Your reply should reproduce each line below exactly and carry none of the pictures.

==============================

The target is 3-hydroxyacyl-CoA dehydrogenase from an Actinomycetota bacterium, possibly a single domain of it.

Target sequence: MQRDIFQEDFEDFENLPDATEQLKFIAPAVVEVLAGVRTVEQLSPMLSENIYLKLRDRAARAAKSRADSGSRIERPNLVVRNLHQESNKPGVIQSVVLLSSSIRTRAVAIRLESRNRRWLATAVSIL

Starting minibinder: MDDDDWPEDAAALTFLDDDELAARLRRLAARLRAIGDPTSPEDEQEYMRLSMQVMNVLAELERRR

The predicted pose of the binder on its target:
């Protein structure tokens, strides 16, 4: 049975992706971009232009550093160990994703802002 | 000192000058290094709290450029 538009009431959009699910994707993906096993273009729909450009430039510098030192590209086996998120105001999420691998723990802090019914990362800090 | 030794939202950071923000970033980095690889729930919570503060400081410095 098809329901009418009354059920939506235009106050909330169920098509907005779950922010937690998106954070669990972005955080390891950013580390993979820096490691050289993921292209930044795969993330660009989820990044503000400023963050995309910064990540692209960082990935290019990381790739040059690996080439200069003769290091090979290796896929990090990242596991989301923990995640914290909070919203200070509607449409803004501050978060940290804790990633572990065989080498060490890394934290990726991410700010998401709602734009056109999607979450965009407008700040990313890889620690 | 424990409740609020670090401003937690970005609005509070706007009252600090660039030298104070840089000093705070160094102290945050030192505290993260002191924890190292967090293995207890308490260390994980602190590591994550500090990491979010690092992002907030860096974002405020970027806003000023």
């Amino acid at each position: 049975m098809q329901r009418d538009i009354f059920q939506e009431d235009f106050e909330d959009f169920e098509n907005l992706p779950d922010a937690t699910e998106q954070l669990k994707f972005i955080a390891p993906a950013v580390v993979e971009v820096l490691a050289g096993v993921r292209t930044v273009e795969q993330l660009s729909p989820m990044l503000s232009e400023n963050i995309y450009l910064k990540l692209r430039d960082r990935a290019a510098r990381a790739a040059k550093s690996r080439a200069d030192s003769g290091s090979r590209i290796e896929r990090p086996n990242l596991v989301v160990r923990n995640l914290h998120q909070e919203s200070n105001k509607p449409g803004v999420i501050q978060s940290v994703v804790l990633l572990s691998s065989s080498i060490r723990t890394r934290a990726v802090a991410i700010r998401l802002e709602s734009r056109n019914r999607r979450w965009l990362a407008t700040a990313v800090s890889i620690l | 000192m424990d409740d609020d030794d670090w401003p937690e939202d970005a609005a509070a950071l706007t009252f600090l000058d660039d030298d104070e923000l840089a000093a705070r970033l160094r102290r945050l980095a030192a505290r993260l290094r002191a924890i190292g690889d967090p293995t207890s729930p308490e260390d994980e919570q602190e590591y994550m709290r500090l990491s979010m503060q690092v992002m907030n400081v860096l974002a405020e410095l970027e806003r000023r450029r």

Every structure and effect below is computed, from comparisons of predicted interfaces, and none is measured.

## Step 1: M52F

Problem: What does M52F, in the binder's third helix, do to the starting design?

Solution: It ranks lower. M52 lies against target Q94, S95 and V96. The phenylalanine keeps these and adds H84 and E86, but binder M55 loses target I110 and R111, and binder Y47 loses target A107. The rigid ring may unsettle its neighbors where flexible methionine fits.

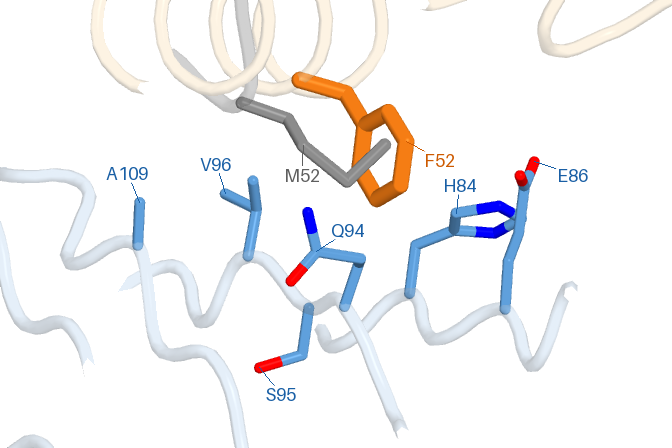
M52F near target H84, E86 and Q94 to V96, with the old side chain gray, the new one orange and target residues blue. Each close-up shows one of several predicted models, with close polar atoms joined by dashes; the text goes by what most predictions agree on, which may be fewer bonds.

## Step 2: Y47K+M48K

==============================

● Answer for this exercise:
The target is 3-hydroxyacyl-CoA dehydrogenase from an Actinomycetota bacterium, possibly a single domain of it.

Target sequence: MQRDIFQEDFEDFENLPDATEQLKFIAPAVVEVLAGVRTVEQLSPMLSENIYLKLRDRAARAAKSRADSGSRIERPNLVVRNLHQESNKPGVIQSVVLLSSSIRTRAVAIRLESRNRRWLATAVSIL

Starting minibinder: MDDDDWPEDAAALTFLDDDELAARLRRLAARLRAIGDPTSPEDEQEYMRLSMQVMNVLAELERRR

The predicted pose of the binder on its target:
């Protein structure tokens, strides 16, 4: 049975992706971009232009550093160990994703802002 | 000192000058290094709290450029 538009009431959009699910994707993906096993273009729909450009430039510098030192590209086996998120105001999420691998723990802090019914990362800090 | 030794939202950071923000970033980095690889729930919570503060400081410095 098809329901009418009354059920939506235009106050909330169920098509907005779950922010937690998106954070669990972005955080390891950013580390993979820096490691050289993921292209930044795969993330660009989820990044503000400023963050995309910064990540692209960082990935290019990381790739040059690996080439200069003769290091090979290796896929990090990242596991989301923990995640914290909070919203200070509607449409803004501050978060940290804790990633572990065989080498060490890394934290990726991410700010998401709602734009056109999607979450965009407008700040990313890889620690 | 424990409740609020670090401003937690970005609005509070706007009252600090660039030298104070840089000093705070160094102290945050030192505290993260002191924890190292967090293995207890308490260390994980602190590591994550500090990491979010690092992002907030860096974002405020970027806003000023």
């Amino acid at each position: 049975m098809q329901r009418d538009i009354f059920q939506e009431d235009f106050e909330d959009f169920e098509n907005l992706p779950d922010a937690t699910e998106q954070l669990k994707f972005i955080a390891p993906a950013v580390v993979e971009v820096l490691a050289g096993v993921r292209t930044v273009e795969q993330l660009s729909p989820m990044l503000s232009e400023n963050i995309y450009l910064k990540l692209r430039d960082r990935a290019a510098r990381a790739a040059k550093s690996r080439a200069d030192s003769g290091s090979r590209i290796e896929r990090p086996n990242l596991v989301v160990r923990n995640l914290h998120q909070e919203s200070n105001k509607p449409g803004v999420i501050q978060s940290v994703v804790l990633l572990s691998s065989s080498i060490r723990t890394r934290a990726v802090a991410i700010r998401l802002e709602s734009r056109n019914r999607r979450w965009l990362a407008t700040a990313v800090s890889i620690l | 000192m424990d409740d609020d030794d670090w401003p937690e939202d970005a609005a509070a950071l706007t009252f600090l000058d660039d030298d104070e923000l840089a000093a705070r970033l160094r102290r945050l980095a030192a505290r993260l290094r002191a924890i190292g690889d967090p293995t207890s729930p308490e260390d994980e919570q602190e590591y994550m709290r500090l990491s979010m503060q690092v992002m907030n400081v860096l974002a405020e410095l970027e806003r000023r450029r």

Every structure and effect below is computed, from comparisons of predicted interfaces, and none is measured.

## Step 1: M52F

Problem: What does M52F, in the binder's third helix, do to the starting design?

Solution: It ranks lower. M52 lies against target Q94, S95 and V96. The phenylalanine keeps these and adds H84 and E86, but binder M55 loses target I110 and R111, and binder Y47 loses target A107. The rigid ring may unsettle its neighbors where flexible methionine fits.

M52F near target H84, E86 and Q94 to V96, with the old side chain gray, the new one orange and target residues blue. Each close-up shows one of several predicted models, with close polar atoms joined by dashes; the text goes by what most predictions agree on, which may be fewer bonds.

## Step 2: Y47K+M48K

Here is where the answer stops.